Consider elements characteristic of this reinvented (or perhaps restored) concept of socialism. Paramount among them is the centrality of revolutionary practice, the emphasis on protagonism and the development of capabilities. Direct democracy in the workplace and community here is understood as building new relations among people, relations of community and solidarity. While Venezuela’s Bolivarian Revolution allowed for its conceptualization as a whole, there have been (and continue to be) glimpses of its particular elements in the United States. The early focus of Students for a Democratic Society, the Free Breakfast for School Children Program of the Black Panthers, the Detroit Summer (guided by Grace Lee Boggs), Cooperation Jackson, as well as a growing stress on cooperatives, worker management, and a solidarity economy all point to characteristics of socialism for the twenty-first century. But they do so as isolated silos with little direct connection to one another other. While there have been online initiatives (such as the Next System Project and the Democracy Collaborative) to focus on common premises, the most systematic focus on a socialism for the new century has come, in recent years, from the LeftRoots group, initiated by community organizers, drawing upon Harnecker and Lebowitz, explicitly stressing protagonism, the development of capacities, and the need for a political instrument to guide the process.

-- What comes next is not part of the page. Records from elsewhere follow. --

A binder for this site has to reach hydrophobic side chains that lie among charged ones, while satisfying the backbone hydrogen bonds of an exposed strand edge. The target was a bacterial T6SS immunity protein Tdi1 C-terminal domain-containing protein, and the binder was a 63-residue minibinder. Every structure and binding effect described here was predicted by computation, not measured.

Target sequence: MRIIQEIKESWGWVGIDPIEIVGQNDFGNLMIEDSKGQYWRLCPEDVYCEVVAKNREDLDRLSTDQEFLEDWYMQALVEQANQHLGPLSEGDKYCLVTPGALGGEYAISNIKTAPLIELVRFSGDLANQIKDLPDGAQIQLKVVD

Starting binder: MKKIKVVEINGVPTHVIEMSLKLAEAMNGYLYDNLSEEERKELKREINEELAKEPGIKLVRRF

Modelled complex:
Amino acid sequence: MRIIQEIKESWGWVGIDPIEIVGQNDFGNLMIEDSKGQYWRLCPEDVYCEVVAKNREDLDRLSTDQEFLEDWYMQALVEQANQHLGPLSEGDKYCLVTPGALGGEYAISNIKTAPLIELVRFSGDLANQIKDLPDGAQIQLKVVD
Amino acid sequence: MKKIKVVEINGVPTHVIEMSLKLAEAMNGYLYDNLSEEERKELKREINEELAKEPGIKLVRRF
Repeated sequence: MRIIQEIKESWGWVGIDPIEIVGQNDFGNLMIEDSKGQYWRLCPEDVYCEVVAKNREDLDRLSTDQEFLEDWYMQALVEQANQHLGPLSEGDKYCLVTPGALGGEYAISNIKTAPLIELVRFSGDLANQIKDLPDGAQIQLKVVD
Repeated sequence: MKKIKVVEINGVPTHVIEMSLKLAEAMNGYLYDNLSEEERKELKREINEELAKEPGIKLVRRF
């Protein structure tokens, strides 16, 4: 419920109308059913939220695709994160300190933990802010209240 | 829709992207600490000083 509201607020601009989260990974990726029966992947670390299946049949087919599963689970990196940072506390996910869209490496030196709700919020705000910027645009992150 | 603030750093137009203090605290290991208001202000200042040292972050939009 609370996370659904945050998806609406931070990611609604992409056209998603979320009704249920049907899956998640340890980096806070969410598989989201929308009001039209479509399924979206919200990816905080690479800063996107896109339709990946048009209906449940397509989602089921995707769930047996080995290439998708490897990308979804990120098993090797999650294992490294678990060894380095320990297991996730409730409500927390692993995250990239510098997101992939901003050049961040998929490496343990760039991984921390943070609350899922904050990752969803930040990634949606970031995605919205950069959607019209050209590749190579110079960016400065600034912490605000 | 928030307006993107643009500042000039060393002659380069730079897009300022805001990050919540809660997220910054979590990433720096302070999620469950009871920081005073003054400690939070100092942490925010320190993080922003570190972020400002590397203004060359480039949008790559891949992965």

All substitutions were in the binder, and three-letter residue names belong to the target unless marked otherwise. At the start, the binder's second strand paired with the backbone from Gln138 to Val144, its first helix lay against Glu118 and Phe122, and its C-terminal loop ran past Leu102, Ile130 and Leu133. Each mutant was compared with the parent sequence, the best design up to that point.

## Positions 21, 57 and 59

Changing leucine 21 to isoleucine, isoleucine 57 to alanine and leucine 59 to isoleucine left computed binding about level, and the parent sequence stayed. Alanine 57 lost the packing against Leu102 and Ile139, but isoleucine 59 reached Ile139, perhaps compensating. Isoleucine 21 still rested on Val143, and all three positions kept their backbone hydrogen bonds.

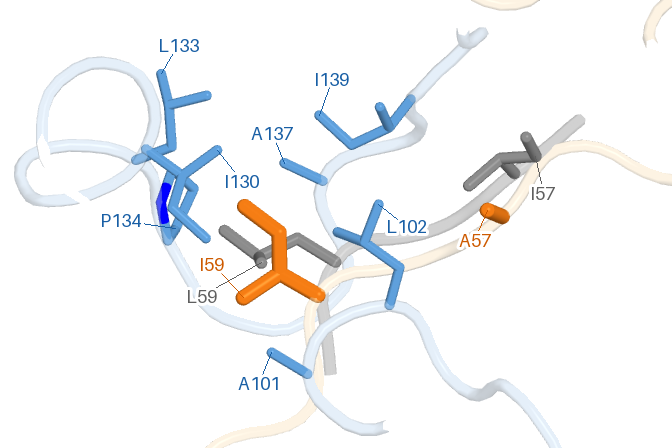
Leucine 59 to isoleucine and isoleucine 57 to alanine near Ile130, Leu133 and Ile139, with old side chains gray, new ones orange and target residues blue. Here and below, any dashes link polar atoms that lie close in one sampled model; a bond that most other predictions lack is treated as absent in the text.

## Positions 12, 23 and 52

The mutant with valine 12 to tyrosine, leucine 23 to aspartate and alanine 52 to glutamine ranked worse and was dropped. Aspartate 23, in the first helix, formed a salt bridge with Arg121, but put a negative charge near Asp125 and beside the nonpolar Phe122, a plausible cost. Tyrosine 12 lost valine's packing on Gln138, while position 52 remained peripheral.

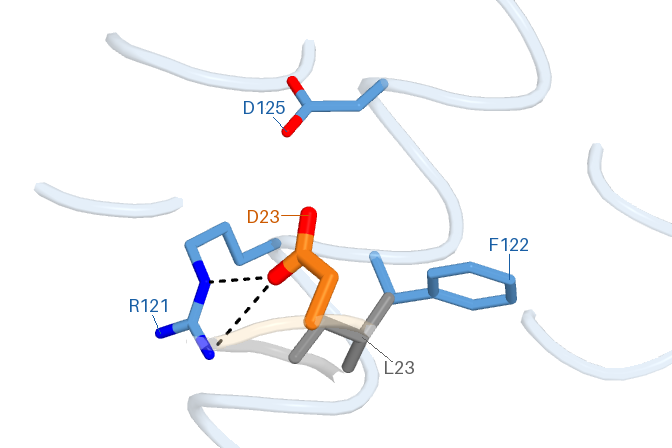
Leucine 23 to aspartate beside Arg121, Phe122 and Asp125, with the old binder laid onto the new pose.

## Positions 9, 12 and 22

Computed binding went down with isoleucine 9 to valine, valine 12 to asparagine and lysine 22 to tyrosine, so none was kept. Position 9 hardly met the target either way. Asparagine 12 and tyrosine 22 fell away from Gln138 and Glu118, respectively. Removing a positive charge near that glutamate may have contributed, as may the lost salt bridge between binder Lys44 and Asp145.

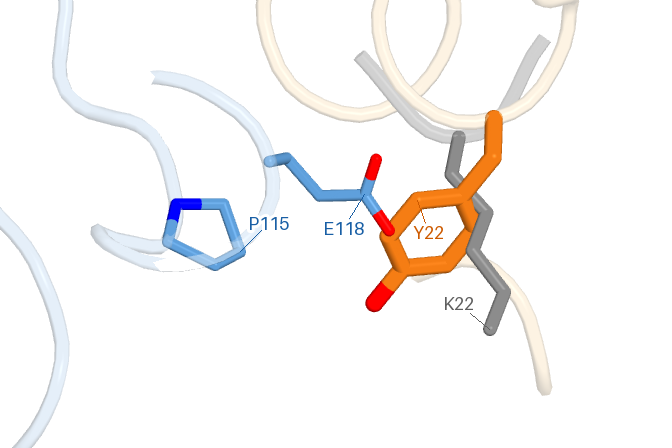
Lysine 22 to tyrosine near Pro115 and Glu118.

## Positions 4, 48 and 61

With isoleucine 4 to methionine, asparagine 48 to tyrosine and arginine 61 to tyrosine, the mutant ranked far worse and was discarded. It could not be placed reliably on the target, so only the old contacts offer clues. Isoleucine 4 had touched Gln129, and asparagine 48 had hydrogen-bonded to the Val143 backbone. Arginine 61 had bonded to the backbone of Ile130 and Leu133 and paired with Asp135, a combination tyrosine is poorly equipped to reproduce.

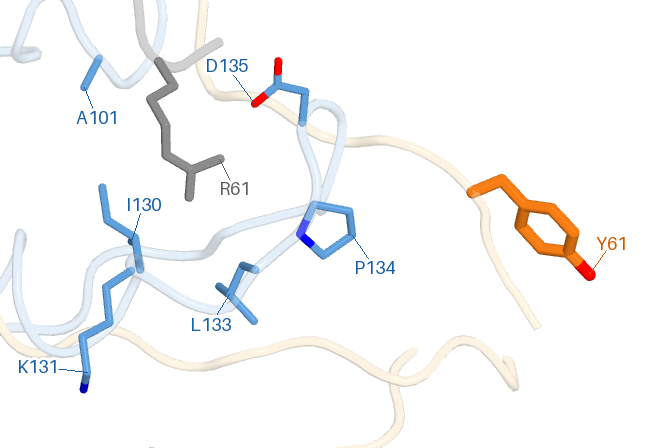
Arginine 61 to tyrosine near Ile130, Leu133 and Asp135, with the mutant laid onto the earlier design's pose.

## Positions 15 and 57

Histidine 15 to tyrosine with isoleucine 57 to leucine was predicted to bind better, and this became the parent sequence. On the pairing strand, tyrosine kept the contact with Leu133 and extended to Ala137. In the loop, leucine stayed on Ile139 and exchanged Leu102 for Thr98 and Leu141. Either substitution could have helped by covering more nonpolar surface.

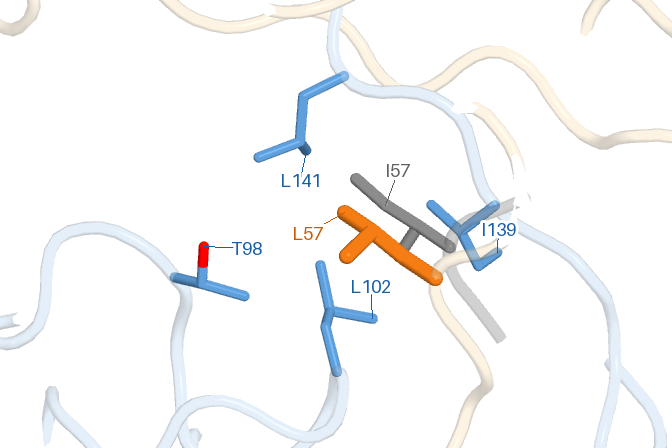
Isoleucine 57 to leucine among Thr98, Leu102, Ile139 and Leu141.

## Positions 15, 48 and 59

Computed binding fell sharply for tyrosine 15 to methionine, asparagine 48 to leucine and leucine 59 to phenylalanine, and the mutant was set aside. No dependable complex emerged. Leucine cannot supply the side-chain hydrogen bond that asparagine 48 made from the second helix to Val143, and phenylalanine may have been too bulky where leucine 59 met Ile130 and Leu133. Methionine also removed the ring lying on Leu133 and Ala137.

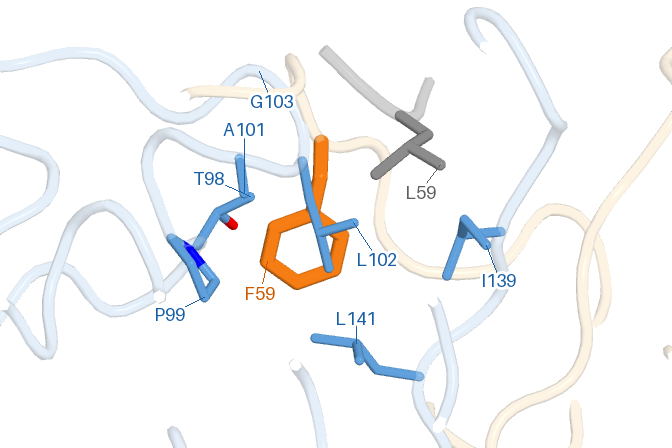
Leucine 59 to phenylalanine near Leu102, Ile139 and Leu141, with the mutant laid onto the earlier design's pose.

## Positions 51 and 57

Is fundamental, revolutionary change possible from within a social and economic system so shaken that questions of dual power are not likely to be raised? We might look to a long history of left-wing working-class cooperatives, the most stable of them heavily ethnic entities around the socialist and communist movements now long gone. And before them, the Black and white agricultural cooperatives around the Populist movement during the 1980s. In their time, with a more profound collapse of capitalism, these might have been building blocks of a better society. They could not withstand the economic and political pressures, including outright repression. The many other efforts since the 1950s and ’60s have fallen more often to market forces and rampant individualism. But the problem of building the new society within the old has remained.
No set of ideas can be properly tested by a single project. LeftRoots, for instance, could be described as essentially “aspirational” in their efforts. On another level, LeftRoots offers an explicit effort to create multiracial “cadre” or organizers outside of the traditions of vanguardism or manipulation of existing movements, devoted to building independent, authentic mass movements around race, class, gender, and the issues of the day. It’s another start, and welcome.